WHAT IS BEING ASKED: For the entries below, how many lines contain the word "like"? Reply with the number and nothing else.

[Data excerpts]

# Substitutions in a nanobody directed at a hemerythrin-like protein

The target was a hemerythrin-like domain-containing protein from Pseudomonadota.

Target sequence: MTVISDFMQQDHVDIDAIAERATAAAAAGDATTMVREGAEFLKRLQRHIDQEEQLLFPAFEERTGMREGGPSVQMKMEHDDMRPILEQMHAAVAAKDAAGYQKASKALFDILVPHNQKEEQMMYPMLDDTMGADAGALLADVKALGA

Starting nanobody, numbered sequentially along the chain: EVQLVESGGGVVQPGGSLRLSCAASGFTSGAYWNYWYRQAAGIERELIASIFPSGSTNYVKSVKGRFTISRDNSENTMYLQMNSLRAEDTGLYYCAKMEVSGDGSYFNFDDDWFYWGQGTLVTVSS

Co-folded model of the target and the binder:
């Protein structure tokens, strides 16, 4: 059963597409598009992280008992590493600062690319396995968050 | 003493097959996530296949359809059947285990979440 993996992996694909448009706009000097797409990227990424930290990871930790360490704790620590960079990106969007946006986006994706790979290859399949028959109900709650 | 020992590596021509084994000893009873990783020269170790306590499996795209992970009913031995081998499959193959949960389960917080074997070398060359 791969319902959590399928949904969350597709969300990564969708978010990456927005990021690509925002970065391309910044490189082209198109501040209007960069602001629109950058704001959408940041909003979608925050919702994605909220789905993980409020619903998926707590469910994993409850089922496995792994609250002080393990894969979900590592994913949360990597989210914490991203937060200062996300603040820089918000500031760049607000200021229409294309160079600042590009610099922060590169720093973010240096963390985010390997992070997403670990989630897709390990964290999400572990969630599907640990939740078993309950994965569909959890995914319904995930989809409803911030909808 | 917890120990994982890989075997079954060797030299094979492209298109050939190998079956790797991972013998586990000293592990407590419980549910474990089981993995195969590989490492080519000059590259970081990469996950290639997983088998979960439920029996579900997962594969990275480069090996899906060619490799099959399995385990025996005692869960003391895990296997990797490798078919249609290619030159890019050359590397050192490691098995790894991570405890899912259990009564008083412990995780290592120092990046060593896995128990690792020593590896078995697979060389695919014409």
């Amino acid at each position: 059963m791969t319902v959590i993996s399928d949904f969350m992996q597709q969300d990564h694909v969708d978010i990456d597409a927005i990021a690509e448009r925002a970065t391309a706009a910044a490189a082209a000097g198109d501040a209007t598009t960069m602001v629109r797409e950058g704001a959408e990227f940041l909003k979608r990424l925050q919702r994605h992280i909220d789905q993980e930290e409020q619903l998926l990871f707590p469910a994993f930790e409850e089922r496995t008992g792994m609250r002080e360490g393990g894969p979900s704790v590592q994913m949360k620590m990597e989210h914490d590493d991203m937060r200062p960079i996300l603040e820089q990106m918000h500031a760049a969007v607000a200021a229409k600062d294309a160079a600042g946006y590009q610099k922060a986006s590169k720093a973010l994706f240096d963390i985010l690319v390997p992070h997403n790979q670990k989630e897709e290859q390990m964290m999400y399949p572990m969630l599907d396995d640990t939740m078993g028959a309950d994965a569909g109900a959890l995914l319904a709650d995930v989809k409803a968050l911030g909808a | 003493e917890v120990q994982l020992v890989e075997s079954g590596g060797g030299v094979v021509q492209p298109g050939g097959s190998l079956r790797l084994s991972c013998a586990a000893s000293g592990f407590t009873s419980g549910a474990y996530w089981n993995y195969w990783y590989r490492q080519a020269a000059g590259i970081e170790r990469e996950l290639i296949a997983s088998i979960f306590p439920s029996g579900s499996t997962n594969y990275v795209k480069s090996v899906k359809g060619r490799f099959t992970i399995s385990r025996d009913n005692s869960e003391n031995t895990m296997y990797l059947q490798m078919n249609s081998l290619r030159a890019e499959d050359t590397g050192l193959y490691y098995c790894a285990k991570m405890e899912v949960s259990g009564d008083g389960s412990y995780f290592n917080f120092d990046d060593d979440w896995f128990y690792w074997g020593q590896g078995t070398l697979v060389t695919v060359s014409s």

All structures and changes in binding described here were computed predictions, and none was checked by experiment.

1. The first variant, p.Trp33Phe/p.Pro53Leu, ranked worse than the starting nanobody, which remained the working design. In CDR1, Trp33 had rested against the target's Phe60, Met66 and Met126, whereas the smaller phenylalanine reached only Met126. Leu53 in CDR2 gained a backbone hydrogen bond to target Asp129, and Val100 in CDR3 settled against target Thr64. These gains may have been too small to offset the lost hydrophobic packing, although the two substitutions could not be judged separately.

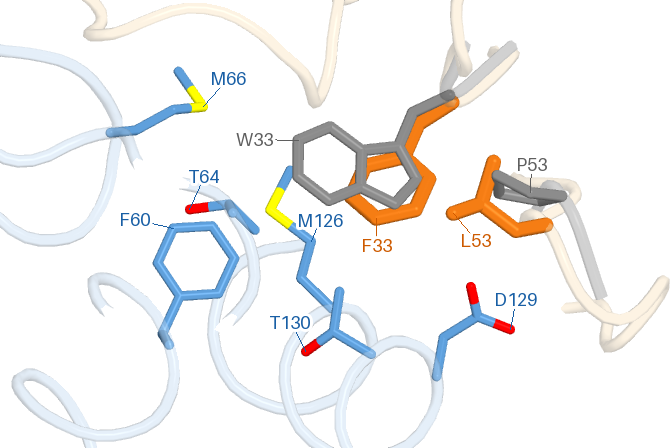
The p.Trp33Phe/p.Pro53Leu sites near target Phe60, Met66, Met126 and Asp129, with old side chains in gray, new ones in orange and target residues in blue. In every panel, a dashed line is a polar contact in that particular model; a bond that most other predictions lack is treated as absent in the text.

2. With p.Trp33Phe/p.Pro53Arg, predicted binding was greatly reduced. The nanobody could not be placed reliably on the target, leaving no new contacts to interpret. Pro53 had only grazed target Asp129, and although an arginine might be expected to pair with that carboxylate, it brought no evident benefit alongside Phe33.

SOLUTION FOR THIS TASK: 2